Published in Sunday Mirror 24 April 2005 (article not on-line) • 06 April 2005 • 573 words

The passing of Pope John Paul II on April 2 is a good moment for stock-taking by Catholics around the world. So far, however, this has not been happening. Here in Trinidad, discussion has centred on how affected people were by his 1985 visit to this country, and whether he should be made a saint. But Catholics must ask themselves if the late Karol Jozef Wojtyla carried their church forward or backward.

Some have described him as a great Pope. But does his legacy as to the Catholic Church and to the world prove this? While John Paul II's charisma was certainly of a superior order, he made the Church more conservative and authoritarian. It could be argued that this is good for the Church as an institution, precisely because it puts the Holy See out of step with the modern world. But the statistical fact remains that about 100,000 priests left the priesthood during John Paul's papacy, while church attendance fell significantly.

John Paul II has also been hailed as one of the greatest moral leaders of the 20th century. Again we ask, does his legacy prove this? On the plus side of the ledger, he led the Roman Catholic Church on a pilgrimage of repentance and reconciliation with Jews, culminating in the establishment of diplomatic relations with the state of Israel. John Paul II also confronted dictators of the political left and right, coaxed U.S. presidents on foreign policy issues such as Cuba and Iraq.

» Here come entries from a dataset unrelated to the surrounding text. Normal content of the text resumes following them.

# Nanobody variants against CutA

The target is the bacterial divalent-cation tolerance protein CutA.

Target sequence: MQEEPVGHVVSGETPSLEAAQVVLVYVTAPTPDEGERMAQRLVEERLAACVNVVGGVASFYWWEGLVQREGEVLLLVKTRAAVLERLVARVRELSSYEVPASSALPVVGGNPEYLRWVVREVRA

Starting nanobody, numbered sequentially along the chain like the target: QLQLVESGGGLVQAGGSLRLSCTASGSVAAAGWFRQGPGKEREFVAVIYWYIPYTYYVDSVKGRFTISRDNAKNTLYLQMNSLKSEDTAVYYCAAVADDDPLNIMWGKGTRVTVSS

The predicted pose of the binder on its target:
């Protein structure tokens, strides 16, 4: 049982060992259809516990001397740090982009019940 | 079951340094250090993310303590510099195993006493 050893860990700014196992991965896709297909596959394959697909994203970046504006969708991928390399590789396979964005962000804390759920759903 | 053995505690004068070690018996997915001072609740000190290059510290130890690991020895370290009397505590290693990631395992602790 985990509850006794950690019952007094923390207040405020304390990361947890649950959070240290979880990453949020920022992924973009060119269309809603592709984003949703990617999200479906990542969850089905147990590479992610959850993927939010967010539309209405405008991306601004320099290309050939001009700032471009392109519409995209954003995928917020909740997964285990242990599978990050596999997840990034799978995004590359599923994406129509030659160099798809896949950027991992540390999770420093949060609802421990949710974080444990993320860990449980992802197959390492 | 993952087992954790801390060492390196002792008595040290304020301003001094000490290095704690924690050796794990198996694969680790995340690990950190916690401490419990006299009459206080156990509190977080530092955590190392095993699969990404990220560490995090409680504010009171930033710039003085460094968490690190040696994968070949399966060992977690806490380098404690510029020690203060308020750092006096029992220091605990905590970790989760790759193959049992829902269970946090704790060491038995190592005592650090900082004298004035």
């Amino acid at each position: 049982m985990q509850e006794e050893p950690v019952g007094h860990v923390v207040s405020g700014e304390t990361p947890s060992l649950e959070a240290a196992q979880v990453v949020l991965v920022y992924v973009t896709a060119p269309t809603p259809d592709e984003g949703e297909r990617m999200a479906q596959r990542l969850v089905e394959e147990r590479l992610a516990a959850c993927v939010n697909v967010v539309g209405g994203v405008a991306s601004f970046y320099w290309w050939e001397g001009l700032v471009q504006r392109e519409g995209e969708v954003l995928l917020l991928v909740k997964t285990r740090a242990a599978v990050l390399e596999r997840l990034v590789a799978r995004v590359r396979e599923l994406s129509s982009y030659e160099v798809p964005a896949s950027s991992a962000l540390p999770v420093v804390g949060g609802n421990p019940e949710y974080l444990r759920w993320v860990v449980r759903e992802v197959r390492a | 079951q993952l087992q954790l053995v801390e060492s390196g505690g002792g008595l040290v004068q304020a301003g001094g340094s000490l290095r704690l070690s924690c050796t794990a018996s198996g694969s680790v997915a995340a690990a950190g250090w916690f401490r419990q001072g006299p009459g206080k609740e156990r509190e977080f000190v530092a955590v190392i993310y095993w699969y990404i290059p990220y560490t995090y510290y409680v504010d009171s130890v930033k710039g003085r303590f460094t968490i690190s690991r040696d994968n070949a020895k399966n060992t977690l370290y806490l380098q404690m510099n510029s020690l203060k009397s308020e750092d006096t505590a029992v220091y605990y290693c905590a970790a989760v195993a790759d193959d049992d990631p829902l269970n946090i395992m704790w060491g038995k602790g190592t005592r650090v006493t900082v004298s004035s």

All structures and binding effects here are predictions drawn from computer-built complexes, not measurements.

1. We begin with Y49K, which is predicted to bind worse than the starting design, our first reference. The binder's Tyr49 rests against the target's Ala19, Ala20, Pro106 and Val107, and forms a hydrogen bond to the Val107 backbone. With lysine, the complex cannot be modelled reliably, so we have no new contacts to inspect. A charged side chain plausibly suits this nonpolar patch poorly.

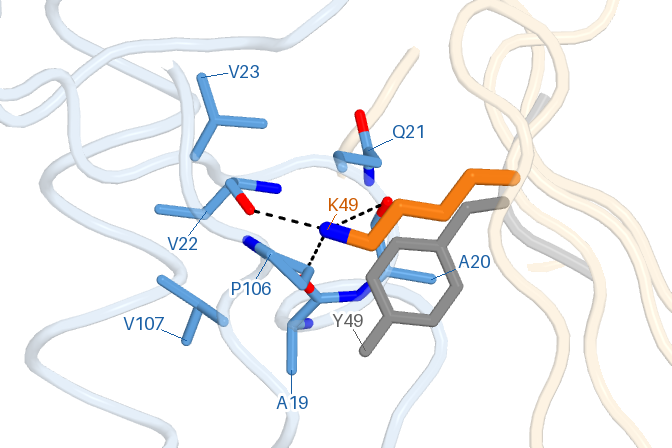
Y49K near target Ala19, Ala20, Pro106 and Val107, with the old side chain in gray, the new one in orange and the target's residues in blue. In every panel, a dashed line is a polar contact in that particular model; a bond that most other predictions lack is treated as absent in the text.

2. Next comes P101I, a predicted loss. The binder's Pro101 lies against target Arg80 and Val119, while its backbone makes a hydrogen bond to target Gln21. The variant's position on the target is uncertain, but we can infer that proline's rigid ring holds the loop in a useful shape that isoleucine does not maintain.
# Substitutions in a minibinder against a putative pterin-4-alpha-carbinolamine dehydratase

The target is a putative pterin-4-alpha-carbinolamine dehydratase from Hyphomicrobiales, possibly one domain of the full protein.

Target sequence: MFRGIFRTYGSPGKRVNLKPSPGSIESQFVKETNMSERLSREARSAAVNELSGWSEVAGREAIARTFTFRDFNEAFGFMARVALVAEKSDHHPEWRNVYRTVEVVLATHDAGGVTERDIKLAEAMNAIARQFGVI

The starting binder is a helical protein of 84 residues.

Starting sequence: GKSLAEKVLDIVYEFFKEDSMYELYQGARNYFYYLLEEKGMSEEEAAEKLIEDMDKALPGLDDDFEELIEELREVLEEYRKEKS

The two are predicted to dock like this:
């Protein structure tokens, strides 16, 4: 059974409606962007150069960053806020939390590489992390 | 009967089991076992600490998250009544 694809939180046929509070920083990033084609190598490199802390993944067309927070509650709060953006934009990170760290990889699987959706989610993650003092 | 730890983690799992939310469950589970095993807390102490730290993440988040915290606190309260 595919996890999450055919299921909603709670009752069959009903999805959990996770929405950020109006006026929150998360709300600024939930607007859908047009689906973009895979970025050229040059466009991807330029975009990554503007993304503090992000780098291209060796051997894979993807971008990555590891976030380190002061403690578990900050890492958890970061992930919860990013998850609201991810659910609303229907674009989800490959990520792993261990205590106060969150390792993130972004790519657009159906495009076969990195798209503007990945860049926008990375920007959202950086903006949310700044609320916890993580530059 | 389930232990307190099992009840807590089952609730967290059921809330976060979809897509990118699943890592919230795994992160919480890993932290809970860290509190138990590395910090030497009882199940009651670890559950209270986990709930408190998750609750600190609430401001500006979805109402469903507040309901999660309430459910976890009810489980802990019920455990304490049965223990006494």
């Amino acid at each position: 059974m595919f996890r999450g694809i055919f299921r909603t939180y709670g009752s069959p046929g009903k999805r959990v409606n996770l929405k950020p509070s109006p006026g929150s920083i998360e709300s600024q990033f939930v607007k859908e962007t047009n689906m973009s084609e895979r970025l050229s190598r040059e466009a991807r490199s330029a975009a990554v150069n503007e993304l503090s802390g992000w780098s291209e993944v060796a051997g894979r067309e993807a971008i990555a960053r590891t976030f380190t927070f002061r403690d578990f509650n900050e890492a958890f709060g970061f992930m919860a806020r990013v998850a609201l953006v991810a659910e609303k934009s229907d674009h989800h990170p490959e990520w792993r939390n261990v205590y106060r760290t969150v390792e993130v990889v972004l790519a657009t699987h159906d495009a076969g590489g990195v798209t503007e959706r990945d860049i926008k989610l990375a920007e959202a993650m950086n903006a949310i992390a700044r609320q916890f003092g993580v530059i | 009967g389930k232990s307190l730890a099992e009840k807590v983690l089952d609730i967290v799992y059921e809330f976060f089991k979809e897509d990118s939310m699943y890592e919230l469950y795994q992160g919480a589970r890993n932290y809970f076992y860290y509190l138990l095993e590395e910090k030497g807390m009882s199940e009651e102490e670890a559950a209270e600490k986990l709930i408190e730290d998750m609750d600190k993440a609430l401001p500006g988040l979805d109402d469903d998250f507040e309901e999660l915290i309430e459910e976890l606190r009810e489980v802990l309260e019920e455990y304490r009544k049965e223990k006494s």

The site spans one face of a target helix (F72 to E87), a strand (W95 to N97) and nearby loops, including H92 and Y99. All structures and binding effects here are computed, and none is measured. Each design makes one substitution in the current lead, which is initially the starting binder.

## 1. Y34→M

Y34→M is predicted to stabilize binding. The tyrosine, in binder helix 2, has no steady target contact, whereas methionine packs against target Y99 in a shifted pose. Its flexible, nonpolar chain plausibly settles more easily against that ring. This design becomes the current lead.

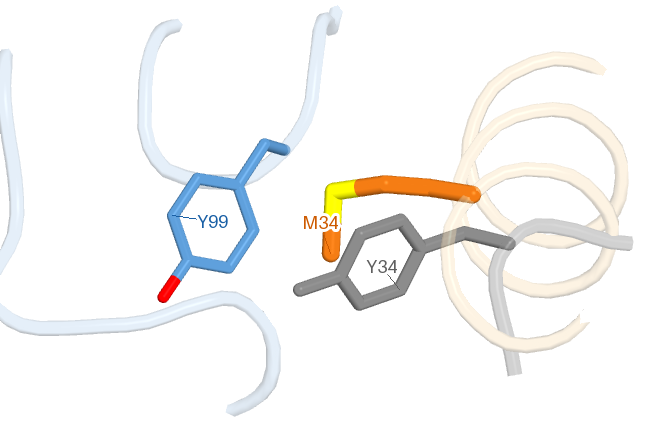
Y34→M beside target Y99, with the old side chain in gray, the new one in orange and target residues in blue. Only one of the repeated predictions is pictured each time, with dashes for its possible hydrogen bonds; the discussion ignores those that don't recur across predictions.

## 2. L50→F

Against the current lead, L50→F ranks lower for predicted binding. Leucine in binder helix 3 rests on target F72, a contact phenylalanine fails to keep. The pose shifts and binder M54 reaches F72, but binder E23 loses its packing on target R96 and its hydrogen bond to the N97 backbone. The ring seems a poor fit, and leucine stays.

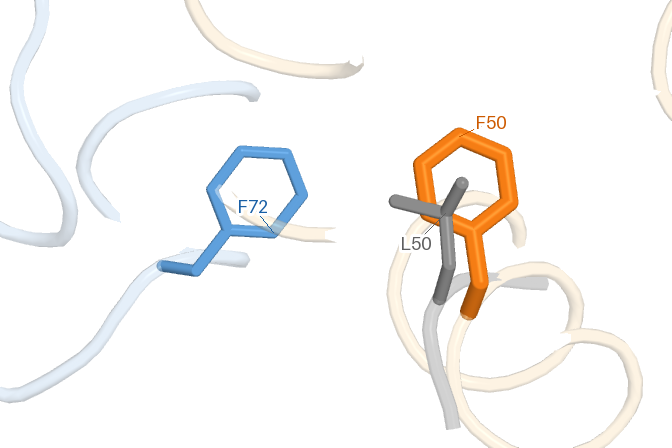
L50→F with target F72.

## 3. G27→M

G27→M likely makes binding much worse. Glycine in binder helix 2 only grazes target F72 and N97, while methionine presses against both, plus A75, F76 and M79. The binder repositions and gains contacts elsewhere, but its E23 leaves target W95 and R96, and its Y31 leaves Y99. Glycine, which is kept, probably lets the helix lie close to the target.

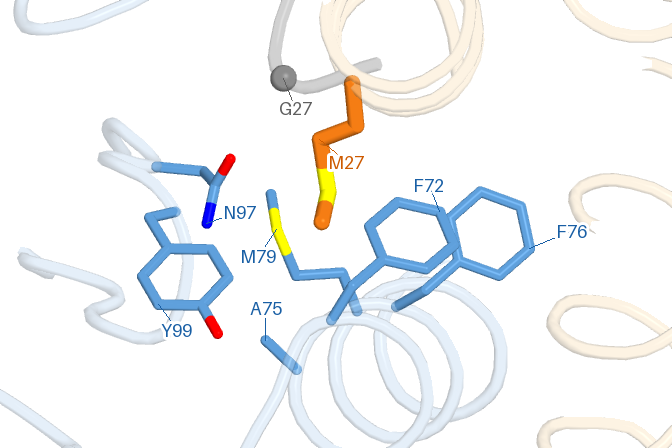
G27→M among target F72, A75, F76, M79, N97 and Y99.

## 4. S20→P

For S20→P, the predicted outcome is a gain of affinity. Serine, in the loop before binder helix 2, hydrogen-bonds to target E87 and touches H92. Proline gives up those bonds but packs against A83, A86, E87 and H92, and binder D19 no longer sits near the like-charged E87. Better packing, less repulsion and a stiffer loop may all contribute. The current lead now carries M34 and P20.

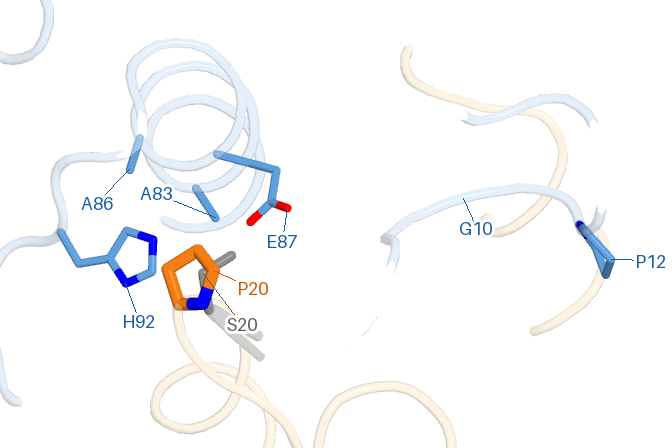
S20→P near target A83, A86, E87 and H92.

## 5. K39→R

He apologized to Jews, women, Orthodox Christians and others for his church's failings and sins against them throughout history. He apologized to Muslims for the Crusades, which ravaged the Holy Land from the 11th through the 13th centuries. He was outspoken in his opposition to the U.S. plan to lead an invasion of Iraq in 2003, calling the policy "illegal and unjust."

On the minus side of the ledger, he put a stamp of papal infallibility on the issues of women in the priesthood, married priests, and sexual intimacy outside traditional marriage. Most significantly, when he was implored by Catholics to consider that condom use would save lives in AIDS-ravaged countries, John Paul II was unyielding. He actually grouped contraception use with genocide as "intrinsically evil" acts that condemn sinners to Hell for eternity. The actions and inactions springing from this point of view may have caused millions of needless deaths, especially in sub-Saharan Africa and also here in the Caribbean.

John Paul II also failed to rise to the moral challenge in the United States. When the American church faced the greatest crisis in its history - the sexual abuse of children by priests and bishops - the Pope's response was hardly as forthright as his condemnations of abortion, homosexuality, and euthanasia. He did not apologize for anything, nor did he acknowledge anything amiss in the hierarchy's decades of dissembling - or, as he dismissively put it, the way church leaders "are perceived to have acted."

In the final judgement, it seems fair to say that John Paul II elevated faith above reason. This is not, and never can be, a basis for progressive morality. And, as the cardinals prepare to choose a new Pope through a centuries-old political process, here in Trinidad Archbishop Edward Gilbert has assured the faithful that the Holy Spirit has already made a choice.